What to produce> What is needed is a copy of each line in the listing that contains "measured".

Start of Block

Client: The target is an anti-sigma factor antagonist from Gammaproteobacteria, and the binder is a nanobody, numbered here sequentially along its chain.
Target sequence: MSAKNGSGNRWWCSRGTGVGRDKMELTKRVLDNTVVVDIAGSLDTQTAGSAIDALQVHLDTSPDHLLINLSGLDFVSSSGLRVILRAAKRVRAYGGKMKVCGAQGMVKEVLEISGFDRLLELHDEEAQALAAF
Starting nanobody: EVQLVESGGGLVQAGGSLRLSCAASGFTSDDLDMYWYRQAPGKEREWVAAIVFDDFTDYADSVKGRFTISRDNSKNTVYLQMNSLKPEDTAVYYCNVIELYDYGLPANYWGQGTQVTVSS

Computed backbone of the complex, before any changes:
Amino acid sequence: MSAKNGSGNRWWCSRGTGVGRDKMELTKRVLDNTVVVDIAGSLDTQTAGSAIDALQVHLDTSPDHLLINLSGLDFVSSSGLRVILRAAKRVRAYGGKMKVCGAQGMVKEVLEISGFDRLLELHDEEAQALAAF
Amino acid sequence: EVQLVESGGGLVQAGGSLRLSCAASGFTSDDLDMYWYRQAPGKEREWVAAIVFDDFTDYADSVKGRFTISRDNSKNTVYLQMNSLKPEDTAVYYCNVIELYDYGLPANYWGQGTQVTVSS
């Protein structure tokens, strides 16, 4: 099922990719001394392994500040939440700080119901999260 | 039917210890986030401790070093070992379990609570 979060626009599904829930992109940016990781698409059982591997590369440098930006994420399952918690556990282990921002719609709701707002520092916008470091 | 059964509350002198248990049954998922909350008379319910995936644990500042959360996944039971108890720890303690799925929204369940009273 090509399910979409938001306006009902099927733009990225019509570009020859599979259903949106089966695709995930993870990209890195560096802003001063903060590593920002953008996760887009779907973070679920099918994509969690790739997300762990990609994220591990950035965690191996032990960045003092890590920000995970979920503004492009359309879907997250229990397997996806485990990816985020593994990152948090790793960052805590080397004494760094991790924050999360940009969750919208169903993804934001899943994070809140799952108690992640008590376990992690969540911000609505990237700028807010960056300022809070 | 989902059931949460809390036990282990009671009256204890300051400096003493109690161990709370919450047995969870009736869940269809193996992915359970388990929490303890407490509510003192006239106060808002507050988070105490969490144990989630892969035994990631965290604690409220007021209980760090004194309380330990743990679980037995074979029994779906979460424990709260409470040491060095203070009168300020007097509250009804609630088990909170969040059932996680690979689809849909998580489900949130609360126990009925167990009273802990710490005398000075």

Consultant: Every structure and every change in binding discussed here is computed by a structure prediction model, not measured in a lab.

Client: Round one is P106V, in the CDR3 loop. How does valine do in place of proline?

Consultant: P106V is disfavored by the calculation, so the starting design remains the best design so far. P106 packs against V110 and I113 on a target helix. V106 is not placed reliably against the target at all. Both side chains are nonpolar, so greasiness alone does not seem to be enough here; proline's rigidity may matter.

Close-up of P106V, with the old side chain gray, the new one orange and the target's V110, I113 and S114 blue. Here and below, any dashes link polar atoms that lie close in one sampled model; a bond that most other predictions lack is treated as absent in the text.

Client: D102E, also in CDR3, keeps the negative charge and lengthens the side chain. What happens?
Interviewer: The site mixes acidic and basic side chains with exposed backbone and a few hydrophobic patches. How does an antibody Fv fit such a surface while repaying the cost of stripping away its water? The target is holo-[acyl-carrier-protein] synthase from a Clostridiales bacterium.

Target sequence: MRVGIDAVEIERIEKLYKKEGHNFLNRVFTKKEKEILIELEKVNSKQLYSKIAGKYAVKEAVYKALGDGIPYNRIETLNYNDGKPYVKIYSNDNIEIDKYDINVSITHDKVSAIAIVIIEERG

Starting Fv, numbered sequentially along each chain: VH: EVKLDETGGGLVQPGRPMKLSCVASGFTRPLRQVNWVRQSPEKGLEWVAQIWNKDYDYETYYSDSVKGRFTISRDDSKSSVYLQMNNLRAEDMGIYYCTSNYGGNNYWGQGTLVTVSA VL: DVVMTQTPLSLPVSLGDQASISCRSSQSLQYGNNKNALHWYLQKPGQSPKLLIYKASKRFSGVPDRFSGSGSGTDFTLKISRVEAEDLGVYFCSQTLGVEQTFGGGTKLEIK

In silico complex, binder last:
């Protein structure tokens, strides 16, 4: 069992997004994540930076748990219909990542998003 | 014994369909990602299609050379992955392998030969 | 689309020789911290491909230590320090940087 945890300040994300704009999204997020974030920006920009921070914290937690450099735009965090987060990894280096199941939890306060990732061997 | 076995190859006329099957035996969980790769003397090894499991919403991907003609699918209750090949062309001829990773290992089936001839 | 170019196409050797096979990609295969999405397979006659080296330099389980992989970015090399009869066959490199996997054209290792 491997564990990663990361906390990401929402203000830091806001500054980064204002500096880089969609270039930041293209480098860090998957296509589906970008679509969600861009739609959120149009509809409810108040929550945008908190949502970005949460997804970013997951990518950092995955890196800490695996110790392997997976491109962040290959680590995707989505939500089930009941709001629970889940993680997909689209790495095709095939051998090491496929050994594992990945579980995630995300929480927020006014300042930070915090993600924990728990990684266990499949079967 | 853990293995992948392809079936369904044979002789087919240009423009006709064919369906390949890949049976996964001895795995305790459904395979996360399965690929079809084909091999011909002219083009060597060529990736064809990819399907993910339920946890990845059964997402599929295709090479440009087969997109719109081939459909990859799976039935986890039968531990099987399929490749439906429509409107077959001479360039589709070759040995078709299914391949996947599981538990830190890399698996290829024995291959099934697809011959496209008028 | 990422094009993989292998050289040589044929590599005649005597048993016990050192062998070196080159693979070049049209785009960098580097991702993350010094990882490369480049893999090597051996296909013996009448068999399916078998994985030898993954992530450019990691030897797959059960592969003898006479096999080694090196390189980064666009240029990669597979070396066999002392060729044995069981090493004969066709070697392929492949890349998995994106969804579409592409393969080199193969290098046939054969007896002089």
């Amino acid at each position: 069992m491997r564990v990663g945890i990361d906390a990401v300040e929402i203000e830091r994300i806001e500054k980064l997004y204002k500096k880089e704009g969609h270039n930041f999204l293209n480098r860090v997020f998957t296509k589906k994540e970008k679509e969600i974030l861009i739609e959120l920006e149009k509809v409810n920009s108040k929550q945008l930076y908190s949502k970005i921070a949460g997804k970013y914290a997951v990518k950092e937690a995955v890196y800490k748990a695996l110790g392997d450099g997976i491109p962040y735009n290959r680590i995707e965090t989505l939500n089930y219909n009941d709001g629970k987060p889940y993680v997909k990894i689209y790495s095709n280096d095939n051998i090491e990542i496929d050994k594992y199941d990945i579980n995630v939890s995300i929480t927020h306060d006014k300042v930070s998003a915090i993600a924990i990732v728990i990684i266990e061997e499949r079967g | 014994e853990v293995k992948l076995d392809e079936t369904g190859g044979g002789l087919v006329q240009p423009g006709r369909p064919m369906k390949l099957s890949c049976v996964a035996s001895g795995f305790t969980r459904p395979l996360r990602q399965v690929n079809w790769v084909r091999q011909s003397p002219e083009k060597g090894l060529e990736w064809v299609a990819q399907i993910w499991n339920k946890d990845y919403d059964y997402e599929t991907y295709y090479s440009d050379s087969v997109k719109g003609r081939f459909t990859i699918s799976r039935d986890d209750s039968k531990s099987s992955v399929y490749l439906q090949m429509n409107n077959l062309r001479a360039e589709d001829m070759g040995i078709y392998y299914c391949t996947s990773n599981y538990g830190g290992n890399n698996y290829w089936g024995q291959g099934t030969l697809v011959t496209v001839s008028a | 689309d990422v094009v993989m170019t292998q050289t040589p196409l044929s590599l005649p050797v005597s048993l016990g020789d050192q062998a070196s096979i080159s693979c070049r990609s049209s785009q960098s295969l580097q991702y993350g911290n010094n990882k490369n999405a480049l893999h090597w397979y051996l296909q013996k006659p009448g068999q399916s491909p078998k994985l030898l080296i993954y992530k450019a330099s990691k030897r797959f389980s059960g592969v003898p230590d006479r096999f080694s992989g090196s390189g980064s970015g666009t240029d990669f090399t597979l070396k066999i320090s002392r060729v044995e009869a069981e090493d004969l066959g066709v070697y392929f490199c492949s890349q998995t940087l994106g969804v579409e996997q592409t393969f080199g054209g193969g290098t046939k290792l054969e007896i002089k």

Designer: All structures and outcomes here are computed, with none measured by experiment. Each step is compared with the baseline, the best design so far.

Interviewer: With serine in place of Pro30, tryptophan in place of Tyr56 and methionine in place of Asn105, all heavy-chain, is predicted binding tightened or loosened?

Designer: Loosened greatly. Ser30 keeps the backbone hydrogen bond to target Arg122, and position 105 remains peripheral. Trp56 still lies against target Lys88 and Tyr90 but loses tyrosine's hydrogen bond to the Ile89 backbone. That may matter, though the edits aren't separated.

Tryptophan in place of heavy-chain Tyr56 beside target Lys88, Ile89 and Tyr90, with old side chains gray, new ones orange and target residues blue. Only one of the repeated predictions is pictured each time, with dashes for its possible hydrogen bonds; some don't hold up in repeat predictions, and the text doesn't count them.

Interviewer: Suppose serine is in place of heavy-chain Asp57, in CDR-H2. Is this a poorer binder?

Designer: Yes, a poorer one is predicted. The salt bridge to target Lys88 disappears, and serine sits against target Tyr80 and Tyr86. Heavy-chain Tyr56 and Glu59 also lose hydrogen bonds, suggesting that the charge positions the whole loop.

End of Block

Your response>
Consultant: Every structure and every change in binding discussed here is computed by a structure prediction model, not measured in a lab.
Designer: All structures and outcomes here are computed, with none measured by experiment. Each step is compared with the baseline, the best design so far.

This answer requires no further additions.